In Europe, the right of revolution may be traced back to the Magna Carta, an English charter issued in 1215, that required the King to renounce certain rights and accept that his will could be bound by the law. It included a "security clause" that gave the right to a committee of barons to overrule the will of the King through force if needed. The Magna Carta directly influenced the development of parliamentary democracy and many constitutional documents, such as the United States Constitution. end quote
the application of foucault in the direction of a statism critique through spanos under shanahan's tutelage spread many dated misconceptions in the policy debate community about foucault's relation to constitutionality. the panopticon quickly became the buzzword for coopting foucault into the old anarchy counterplan under the pretense that law is bad. actually, the foucault argument is the legal conception of power as possessed is bad. don't think the judge is the site of power in punishment since the social conservatives have now created a massive machine for punishing individuals behind closed doors and outside the law. the purpose of the law is no longer justice to decide innocence or guilt but to reform the criminal. power is not possessed. it is diffused through various social agents that subvert the basis of constitutional law through extra-legal means.
your question has become: is the constitution inherently xenophobic and thereby problematic? you try to sever your question from anti-statism and the critique of governance but generic 19th century analysis lurks in your approach.
the better question is the one put forward by foucault which asks us to trace back the origins of english constitutional liberalism to the question: how can we use the least amount of government possible? this question leads back to roman questions on the individual as the one who becomes free through an art of living that needs little governance.
?Rather than a relatively coherent doctrine, rather than a politics pursuing a certain number of more or less clearly defined goals, I would be tempted to see in liberalism a form of critical reflection on governmental practice. That criticism can come from within or without, it can rely on this or that economic theory, or refer to this or that juridical system without any necessary and one-to-one connection. The question of liberalism, understood as the question of ?too much government,? was one of the constant dimensions of that recent European phenomenon, having appeared first in England, it seems, namely, ?political life.? Indeed, it is one of the constituent elements of it, if it is the case that political life exists when governmental practice is limited in its possible excess by the fact that it is the object of public debate as to its ?good or bad,? its ?too much or too little.? (Ethics: Subjectivity and Truth, Essential Works of Foucault, 1954-1984, volume 1, p. 77)
yes, the constitution including article 2 requiring natural born citizenship is important because it is potentially the greatest political tool for limiting the scope of government ever founded through public debate. this applies to all modern constitutions which have evolved from the magna carta as much our constitution.

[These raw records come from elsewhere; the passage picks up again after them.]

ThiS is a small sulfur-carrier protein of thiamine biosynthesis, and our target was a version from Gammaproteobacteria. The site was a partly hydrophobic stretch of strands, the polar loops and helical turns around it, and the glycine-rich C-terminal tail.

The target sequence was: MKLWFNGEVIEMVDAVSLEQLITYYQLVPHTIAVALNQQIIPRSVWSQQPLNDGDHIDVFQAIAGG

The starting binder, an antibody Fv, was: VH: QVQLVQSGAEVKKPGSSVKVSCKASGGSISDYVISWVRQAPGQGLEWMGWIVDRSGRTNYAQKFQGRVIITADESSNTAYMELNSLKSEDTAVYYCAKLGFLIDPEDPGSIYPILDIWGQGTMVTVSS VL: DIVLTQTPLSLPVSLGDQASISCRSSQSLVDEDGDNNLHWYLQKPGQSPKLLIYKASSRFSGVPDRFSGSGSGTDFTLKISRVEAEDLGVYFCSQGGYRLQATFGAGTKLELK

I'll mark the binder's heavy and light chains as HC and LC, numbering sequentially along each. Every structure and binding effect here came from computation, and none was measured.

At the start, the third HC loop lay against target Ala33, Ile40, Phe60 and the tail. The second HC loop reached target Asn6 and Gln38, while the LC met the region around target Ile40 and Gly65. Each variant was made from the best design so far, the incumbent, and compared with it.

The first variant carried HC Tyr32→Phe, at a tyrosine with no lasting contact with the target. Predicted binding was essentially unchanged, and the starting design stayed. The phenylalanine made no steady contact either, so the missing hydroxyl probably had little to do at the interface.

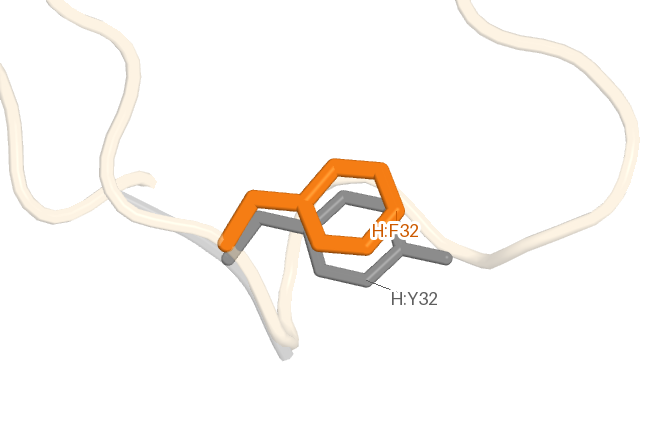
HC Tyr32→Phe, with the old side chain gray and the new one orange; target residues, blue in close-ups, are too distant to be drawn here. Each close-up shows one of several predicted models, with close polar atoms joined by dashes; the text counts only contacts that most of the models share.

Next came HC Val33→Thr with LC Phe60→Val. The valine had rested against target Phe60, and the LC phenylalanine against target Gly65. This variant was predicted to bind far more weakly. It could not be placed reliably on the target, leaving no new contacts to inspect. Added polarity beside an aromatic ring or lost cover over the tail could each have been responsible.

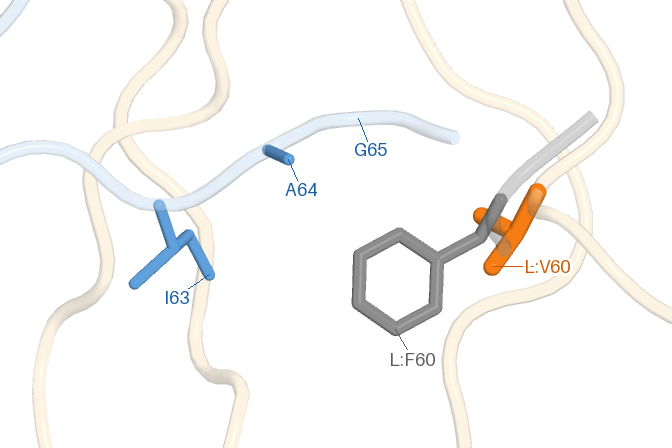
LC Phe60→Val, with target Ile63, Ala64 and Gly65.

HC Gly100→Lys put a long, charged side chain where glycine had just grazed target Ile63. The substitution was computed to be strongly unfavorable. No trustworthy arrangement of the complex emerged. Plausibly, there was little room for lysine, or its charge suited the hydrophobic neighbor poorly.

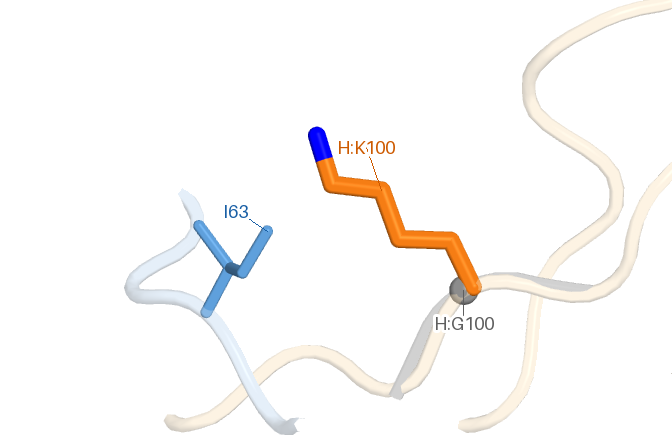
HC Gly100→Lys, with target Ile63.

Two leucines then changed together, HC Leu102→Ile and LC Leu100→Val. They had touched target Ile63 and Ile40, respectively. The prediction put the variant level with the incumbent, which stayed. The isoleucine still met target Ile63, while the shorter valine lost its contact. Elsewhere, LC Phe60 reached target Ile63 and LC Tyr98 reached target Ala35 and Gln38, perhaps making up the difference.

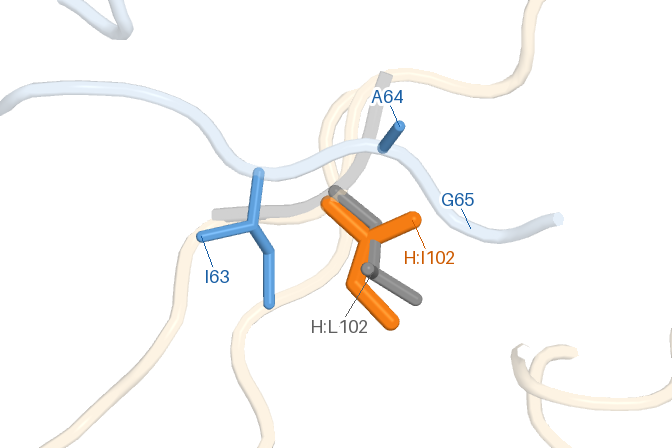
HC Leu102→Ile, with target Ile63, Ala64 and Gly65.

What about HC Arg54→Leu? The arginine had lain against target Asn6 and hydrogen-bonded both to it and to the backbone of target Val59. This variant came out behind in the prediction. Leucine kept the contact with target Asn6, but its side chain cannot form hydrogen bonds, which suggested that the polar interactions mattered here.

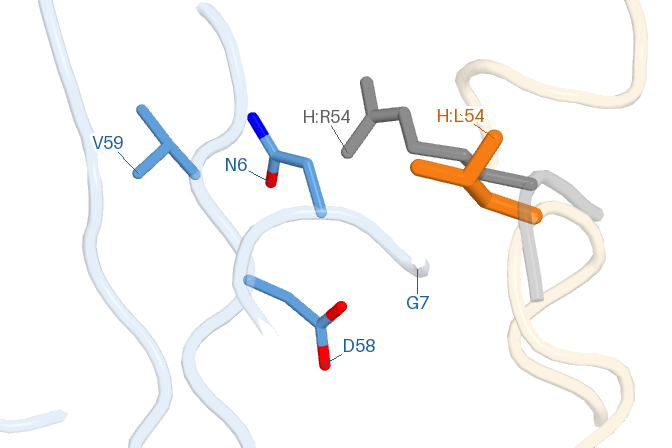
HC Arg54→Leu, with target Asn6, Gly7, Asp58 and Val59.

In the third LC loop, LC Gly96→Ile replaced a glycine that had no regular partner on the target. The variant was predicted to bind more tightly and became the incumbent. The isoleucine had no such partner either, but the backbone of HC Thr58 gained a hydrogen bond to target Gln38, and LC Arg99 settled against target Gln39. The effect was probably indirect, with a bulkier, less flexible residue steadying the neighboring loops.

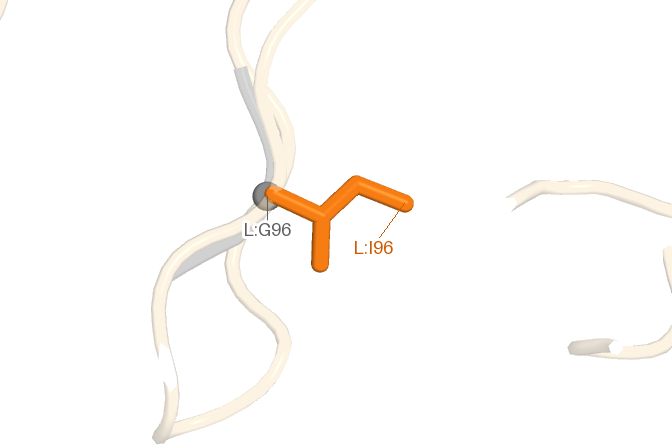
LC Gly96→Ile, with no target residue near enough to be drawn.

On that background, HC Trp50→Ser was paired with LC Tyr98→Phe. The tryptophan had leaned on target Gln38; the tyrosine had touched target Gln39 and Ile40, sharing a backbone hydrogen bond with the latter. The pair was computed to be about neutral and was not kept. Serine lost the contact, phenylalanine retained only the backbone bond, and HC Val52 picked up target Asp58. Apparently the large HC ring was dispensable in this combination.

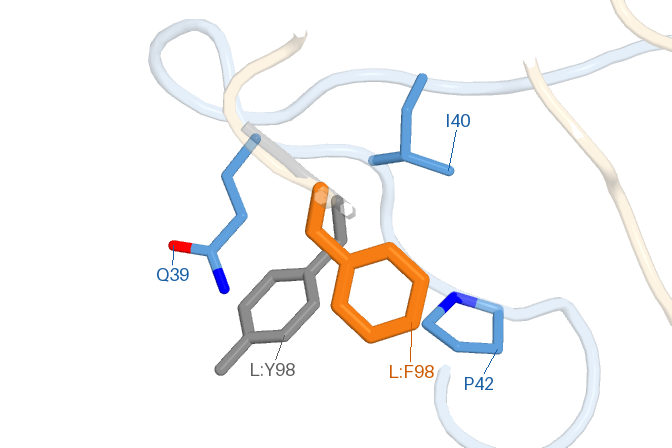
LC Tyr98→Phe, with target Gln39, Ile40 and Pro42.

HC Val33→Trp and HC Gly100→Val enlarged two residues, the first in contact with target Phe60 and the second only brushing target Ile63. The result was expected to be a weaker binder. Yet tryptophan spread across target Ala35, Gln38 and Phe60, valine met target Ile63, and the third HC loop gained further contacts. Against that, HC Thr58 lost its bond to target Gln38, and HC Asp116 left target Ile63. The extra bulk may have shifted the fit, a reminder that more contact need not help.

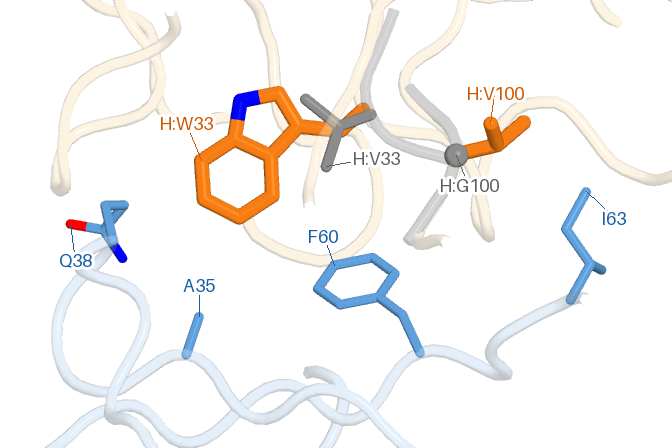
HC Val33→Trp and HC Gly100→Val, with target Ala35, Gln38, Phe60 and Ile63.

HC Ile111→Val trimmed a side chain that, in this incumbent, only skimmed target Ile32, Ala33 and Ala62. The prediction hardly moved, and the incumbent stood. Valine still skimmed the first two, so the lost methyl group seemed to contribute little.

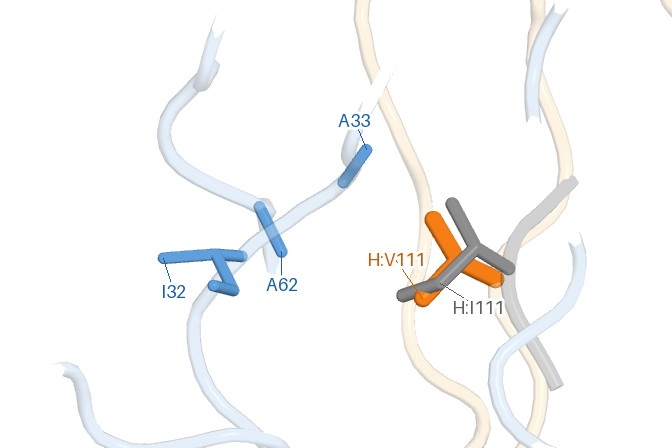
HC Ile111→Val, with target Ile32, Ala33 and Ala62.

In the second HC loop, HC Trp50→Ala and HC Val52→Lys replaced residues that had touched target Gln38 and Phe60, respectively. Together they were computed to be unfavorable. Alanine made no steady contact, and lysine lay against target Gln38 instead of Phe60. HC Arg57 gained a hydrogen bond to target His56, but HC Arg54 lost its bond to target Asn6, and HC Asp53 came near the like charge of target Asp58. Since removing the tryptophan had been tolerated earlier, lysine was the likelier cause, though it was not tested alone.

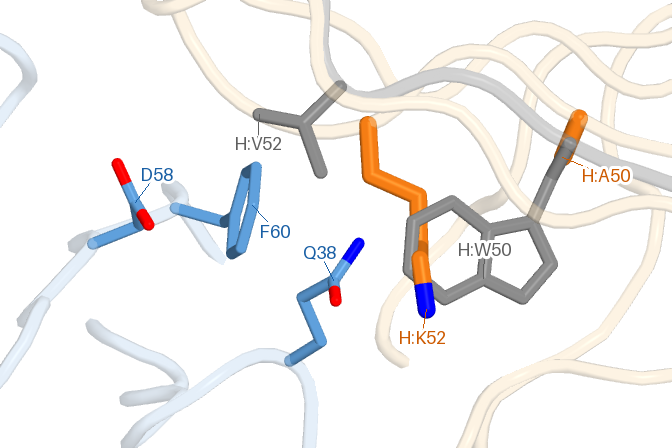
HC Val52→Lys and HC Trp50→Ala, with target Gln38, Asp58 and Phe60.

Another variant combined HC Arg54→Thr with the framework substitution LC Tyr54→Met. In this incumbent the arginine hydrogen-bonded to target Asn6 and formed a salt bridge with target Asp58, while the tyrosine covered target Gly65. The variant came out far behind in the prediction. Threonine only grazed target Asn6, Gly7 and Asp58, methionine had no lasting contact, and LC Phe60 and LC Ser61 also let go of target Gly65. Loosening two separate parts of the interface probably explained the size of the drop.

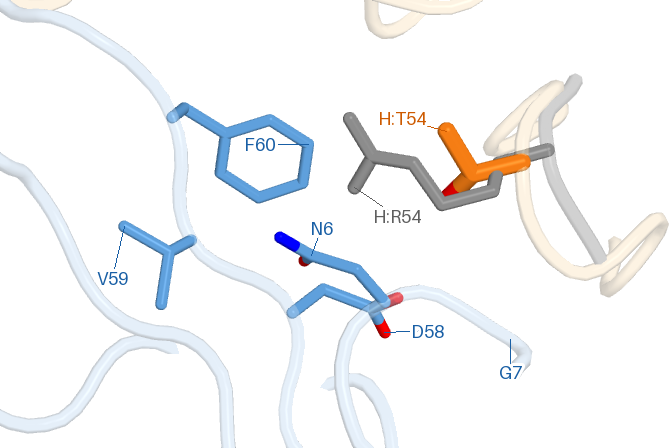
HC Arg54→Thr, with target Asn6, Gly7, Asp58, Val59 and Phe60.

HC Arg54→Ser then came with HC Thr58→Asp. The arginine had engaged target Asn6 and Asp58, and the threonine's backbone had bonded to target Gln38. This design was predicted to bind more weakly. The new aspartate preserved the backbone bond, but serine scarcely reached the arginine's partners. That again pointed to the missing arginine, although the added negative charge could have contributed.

finally, if article 2 is xenophobic because it excludes naturalized citizens like obama, then the only way to preserve the constitutional process that foucault finds so important is to amend the constitution through normal means and not de facto impose that standard through forgery and subversion which effectively places the president above the constitution and opens the door to a panoply of constitutional infringements. there is no good argument for correcting the "xenophobia" of the constitution through a process other than a constitutional amendment.